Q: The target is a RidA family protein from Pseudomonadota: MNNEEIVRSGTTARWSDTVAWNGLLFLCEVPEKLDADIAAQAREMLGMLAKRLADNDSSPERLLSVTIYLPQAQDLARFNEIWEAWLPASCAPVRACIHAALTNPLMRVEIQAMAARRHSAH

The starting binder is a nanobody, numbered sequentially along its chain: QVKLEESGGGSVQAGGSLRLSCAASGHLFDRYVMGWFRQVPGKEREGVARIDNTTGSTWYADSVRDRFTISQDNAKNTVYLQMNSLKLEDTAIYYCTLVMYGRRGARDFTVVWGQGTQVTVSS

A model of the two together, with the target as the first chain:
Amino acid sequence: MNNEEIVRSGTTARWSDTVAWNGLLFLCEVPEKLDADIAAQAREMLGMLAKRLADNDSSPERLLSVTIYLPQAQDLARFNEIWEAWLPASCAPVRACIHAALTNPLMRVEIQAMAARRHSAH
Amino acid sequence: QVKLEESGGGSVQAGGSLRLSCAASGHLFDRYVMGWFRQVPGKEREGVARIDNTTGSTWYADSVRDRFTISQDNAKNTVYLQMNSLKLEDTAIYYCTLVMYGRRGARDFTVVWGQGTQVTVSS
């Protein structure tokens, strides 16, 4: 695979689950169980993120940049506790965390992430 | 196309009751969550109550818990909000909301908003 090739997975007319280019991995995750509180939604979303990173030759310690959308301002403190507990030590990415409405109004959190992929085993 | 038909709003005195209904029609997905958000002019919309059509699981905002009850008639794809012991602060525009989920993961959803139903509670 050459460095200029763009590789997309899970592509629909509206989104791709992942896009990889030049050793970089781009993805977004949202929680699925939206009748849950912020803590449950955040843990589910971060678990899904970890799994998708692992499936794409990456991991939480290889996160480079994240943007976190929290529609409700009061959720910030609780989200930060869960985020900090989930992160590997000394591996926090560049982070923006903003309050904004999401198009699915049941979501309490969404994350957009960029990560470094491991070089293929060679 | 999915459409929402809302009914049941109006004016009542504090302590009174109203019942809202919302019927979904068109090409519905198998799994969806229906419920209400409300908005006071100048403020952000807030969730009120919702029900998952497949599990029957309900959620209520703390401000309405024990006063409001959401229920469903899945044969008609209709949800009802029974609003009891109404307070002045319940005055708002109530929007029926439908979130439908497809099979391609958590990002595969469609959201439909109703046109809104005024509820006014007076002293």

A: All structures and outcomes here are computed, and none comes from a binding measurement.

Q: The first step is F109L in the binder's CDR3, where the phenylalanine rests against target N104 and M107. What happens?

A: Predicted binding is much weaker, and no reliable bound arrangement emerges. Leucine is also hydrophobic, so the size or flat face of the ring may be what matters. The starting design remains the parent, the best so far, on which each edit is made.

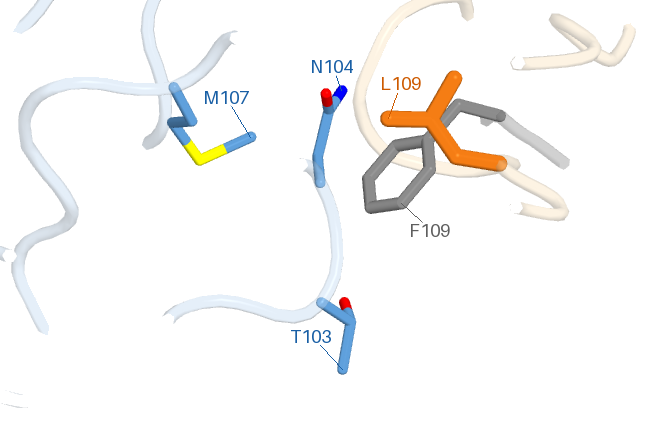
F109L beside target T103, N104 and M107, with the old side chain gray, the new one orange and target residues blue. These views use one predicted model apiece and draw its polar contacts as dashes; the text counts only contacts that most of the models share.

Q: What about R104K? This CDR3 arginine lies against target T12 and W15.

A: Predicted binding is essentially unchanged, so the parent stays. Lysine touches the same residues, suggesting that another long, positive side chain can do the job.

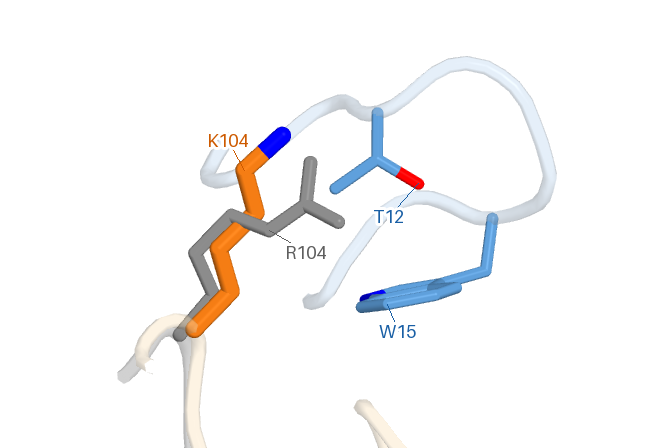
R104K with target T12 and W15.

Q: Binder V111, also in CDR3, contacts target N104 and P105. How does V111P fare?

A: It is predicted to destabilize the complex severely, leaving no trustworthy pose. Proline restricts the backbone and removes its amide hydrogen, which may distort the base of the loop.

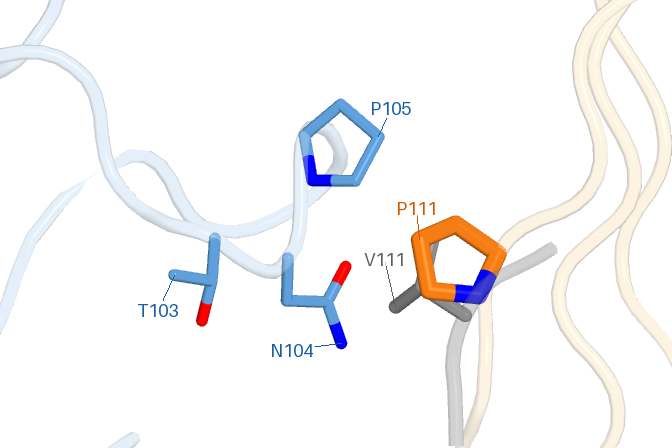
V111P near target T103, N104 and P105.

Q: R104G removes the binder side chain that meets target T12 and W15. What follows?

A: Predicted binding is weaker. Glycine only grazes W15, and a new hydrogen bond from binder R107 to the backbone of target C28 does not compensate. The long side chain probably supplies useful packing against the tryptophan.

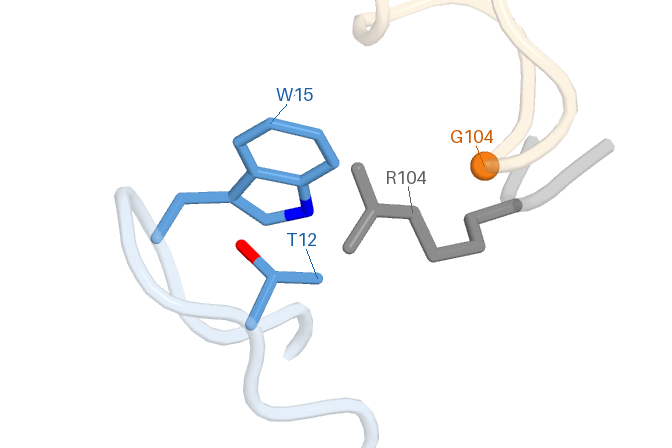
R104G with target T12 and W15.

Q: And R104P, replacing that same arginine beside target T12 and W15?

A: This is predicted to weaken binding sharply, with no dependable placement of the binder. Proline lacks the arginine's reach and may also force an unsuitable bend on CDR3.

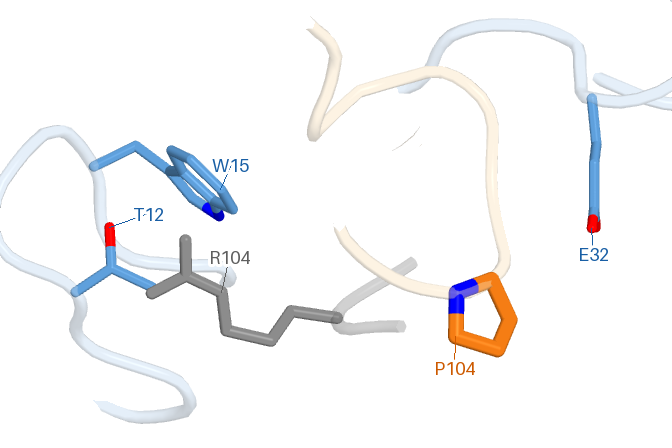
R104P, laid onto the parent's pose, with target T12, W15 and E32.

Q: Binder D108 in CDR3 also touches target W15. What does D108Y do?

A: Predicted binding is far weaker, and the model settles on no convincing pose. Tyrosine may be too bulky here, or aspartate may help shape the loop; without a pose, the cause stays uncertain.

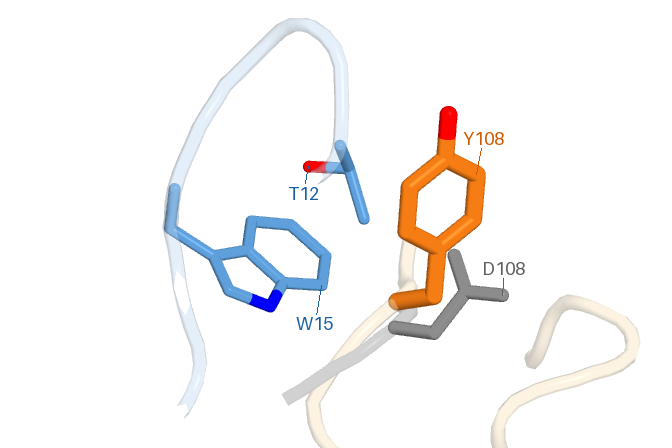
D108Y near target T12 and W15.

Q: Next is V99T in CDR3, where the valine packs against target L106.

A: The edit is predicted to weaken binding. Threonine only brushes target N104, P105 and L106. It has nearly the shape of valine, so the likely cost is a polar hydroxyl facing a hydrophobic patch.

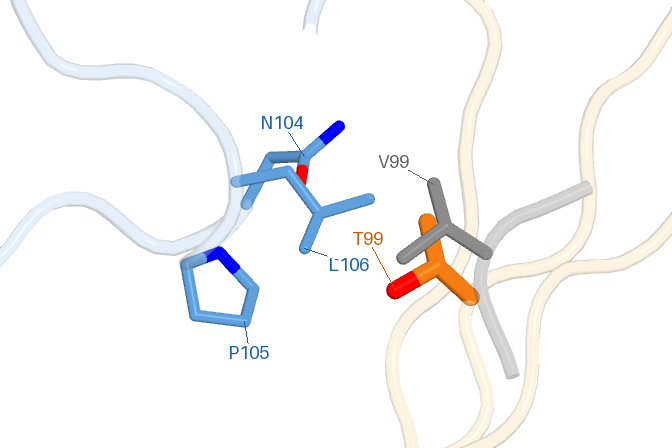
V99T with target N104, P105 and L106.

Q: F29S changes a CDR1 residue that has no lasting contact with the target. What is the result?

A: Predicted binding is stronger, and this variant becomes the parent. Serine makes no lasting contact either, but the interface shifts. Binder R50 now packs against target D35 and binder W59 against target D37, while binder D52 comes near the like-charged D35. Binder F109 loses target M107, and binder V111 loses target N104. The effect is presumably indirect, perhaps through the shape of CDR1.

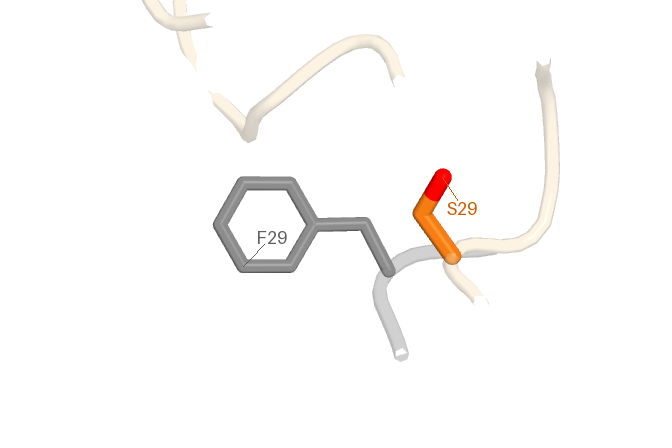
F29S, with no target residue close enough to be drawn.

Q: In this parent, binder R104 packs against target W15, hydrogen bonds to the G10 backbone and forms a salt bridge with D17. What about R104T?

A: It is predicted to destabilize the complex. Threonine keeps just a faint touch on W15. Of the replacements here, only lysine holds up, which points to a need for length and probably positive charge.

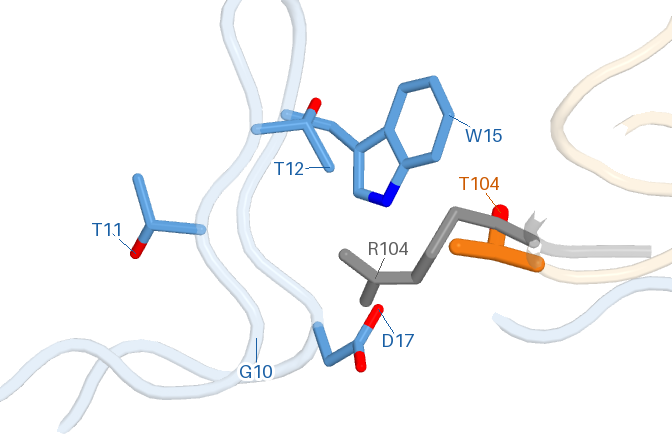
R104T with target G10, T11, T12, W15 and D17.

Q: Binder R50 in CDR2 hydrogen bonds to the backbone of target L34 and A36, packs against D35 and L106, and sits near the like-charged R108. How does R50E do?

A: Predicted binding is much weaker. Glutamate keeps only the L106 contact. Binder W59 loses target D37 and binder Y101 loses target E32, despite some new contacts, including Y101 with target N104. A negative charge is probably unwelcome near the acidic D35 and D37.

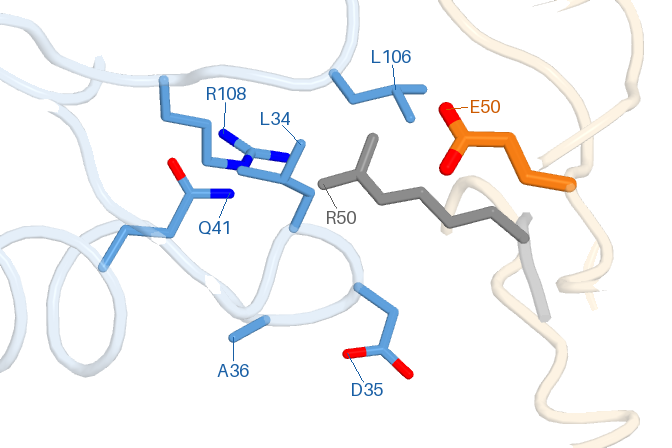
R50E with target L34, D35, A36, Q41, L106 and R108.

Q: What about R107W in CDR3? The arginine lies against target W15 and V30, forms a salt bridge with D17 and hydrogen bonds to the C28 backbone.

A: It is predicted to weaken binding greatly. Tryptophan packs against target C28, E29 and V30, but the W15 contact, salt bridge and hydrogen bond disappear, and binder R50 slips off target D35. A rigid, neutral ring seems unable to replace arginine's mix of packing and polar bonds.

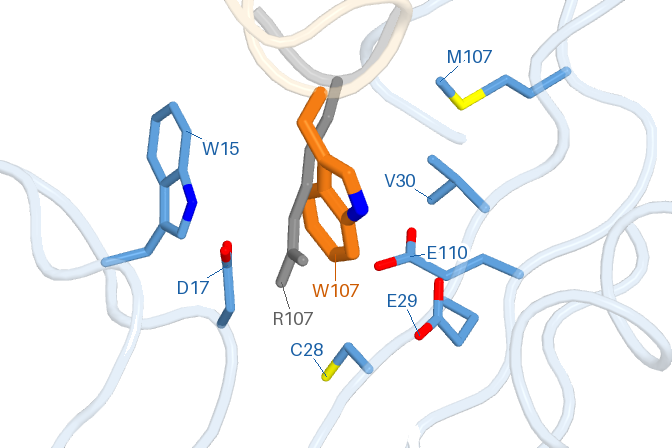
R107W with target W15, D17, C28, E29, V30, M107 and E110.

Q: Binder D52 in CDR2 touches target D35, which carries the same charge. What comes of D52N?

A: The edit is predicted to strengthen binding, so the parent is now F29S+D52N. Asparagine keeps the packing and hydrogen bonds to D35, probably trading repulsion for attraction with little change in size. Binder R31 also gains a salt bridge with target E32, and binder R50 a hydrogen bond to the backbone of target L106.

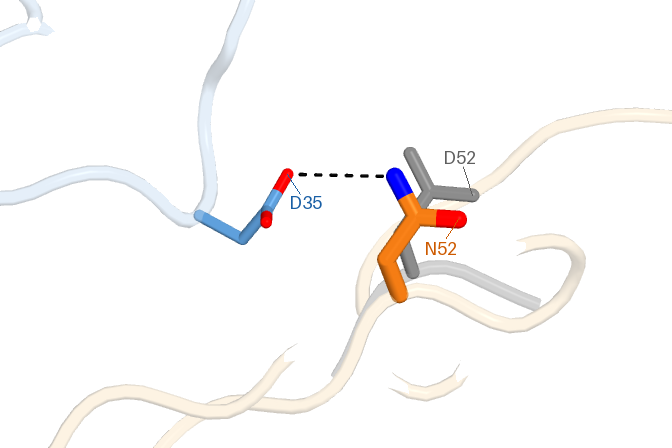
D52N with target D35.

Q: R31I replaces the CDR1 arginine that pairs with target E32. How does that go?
· · ·
— INSTRUCTIONS TO FOLLOW —
Retype, exactly and with no pictures, everything above from the line with "Q: Binder R50" down to the line with "Q: Binder D52", both included.

— RESULT FOR THIS EXERCISE —
Q: Binder R50 in CDR2 hydrogen bonds to the backbone of target L34 and A36, packs against D35 and L106, and sits near the like-charged R108. How does R50E do?

A: Predicted binding is much weaker. Glutamate keeps only the L106 contact. Binder W59 loses target D37 and binder Y101 loses target E32, despite some new contacts, including Y101 with target N104. A negative charge is probably unwelcome near the acidic D35 and D37.

R50E with target L34, D35, A36, Q41, L106 and R108.

Q: What about R107W in CDR3? The arginine lies against target W15 and V30, forms a salt bridge with D17 and hydrogen bonds to the C28 backbone.

A: It is predicted to weaken binding greatly. Tryptophan packs against target C28, E29 and V30, but the W15 contact, salt bridge and hydrogen bond disappear, and binder R50 slips off target D35. A rigid, neutral ring seems unable to replace arginine's mix of packing and polar bonds.

R107W with target W15, D17, C28, E29, V30, M107 and E110.

Q: Binder D52 in CDR2 touches target D35, which carries the same charge. What comes of D52N?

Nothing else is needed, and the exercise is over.